▶ Work to be completed
From the listing below, pull out the lines that hold "repressor".
- Opening Delimiter -
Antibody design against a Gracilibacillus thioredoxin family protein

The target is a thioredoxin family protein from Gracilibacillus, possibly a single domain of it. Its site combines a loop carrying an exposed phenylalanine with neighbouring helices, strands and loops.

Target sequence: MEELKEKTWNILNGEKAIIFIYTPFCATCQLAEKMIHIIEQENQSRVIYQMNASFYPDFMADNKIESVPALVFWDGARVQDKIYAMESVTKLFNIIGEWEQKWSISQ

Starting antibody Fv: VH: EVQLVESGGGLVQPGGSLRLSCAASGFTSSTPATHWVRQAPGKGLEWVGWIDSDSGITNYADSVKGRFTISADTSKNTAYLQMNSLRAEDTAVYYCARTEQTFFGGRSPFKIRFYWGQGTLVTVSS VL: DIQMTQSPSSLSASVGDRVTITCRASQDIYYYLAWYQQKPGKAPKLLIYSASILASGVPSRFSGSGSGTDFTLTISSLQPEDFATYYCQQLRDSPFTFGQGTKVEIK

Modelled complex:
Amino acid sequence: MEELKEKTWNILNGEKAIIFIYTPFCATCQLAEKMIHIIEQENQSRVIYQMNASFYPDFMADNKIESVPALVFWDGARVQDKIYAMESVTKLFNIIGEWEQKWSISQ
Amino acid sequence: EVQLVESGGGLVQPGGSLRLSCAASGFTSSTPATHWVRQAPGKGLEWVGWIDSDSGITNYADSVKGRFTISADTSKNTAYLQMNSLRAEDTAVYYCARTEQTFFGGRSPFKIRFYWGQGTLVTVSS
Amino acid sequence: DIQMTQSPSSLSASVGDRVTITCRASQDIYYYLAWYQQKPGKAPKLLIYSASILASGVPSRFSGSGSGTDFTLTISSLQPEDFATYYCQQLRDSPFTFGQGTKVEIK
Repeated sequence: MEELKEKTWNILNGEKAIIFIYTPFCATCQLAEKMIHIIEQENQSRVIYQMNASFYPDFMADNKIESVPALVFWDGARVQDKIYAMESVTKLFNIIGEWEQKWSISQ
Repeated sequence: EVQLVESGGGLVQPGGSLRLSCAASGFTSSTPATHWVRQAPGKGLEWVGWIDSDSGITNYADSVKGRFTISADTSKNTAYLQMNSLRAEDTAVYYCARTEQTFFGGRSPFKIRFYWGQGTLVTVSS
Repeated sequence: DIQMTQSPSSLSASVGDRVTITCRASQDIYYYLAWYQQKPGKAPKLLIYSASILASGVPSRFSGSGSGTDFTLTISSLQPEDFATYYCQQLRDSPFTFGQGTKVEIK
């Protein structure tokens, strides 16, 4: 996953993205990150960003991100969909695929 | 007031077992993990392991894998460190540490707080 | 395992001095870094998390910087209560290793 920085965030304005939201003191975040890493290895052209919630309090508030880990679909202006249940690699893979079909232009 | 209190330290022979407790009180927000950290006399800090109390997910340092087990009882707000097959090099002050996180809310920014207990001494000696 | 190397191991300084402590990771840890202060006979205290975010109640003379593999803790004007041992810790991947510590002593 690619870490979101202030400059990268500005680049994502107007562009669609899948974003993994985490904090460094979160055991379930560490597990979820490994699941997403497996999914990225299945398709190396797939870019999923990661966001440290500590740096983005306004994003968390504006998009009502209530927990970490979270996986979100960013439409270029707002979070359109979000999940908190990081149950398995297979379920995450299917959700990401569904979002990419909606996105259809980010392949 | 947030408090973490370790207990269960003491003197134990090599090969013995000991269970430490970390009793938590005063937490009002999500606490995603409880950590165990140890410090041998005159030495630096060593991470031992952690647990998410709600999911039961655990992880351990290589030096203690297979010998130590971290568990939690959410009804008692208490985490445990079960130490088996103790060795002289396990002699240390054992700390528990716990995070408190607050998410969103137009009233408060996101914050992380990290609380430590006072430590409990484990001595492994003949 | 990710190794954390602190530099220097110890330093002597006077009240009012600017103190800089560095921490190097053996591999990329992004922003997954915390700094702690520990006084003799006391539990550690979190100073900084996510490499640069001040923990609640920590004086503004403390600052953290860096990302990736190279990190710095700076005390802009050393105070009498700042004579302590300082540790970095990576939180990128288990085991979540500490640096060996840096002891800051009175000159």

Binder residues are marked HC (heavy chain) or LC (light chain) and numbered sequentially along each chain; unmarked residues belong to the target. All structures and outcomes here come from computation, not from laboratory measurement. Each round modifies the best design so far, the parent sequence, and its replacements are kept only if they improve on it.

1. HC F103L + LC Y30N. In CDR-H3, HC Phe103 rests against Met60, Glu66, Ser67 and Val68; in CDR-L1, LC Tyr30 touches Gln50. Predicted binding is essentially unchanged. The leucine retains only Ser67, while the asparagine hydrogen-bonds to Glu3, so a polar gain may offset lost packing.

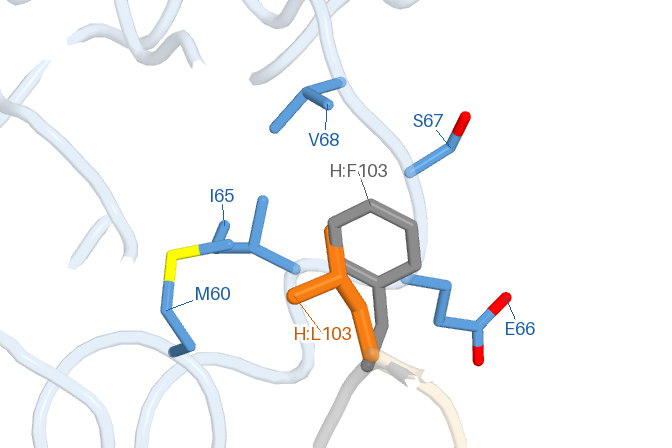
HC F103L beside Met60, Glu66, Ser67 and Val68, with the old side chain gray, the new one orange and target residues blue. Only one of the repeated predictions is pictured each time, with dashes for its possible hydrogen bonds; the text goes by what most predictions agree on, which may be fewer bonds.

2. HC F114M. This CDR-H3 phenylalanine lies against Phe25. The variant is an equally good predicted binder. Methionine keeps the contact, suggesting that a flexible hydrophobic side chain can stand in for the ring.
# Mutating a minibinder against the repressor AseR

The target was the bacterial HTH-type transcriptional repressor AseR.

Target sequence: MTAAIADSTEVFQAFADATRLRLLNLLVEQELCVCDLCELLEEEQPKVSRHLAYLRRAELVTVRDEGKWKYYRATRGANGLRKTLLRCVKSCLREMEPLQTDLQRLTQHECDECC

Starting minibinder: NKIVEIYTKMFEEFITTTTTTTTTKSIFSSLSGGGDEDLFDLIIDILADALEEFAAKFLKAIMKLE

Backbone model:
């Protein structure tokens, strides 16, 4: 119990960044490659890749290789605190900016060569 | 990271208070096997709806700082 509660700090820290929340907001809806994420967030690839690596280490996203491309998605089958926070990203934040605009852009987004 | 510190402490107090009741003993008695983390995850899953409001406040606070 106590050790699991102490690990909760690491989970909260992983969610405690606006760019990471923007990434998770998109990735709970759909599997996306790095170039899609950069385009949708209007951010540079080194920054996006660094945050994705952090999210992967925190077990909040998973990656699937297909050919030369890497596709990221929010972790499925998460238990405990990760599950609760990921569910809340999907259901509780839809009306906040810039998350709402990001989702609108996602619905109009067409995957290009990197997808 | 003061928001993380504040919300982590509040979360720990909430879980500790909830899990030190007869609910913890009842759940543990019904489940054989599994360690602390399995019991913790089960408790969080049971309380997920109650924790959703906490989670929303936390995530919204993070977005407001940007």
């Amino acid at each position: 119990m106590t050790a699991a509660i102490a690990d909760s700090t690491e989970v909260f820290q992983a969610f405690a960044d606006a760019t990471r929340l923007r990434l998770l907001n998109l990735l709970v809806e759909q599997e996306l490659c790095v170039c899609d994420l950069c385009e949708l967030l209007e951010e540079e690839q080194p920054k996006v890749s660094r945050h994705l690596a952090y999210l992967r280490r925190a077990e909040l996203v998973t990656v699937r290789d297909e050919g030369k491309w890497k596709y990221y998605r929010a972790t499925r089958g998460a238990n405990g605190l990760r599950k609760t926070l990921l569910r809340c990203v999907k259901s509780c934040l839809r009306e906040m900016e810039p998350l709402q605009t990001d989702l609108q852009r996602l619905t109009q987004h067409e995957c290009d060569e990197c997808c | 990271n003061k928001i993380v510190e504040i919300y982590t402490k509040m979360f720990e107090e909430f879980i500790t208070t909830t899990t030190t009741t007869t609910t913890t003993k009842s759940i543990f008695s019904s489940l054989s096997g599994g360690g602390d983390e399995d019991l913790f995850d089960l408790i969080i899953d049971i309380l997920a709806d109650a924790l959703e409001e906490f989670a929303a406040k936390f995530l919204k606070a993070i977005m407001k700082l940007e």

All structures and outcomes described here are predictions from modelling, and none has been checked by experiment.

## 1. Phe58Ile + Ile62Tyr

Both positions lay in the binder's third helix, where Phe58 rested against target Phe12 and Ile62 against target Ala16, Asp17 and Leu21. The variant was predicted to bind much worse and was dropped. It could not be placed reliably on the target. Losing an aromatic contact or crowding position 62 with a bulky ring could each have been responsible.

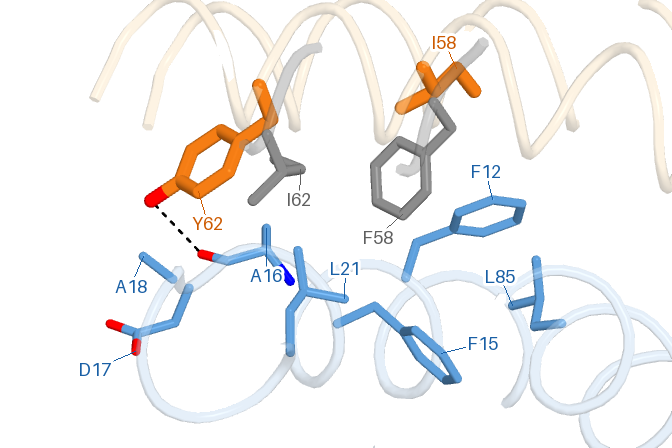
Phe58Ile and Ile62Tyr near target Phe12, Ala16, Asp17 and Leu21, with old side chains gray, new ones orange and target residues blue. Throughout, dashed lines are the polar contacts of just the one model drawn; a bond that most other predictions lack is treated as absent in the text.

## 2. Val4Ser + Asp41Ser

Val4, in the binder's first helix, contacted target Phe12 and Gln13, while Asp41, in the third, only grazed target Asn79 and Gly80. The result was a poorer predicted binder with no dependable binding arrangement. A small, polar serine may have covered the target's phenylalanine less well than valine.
- Closing Delimiter -
▶ Solution to this task
# Mutating a minibinder against the repressor AseR
The target was the bacterial HTH-type transcriptional repressor AseR.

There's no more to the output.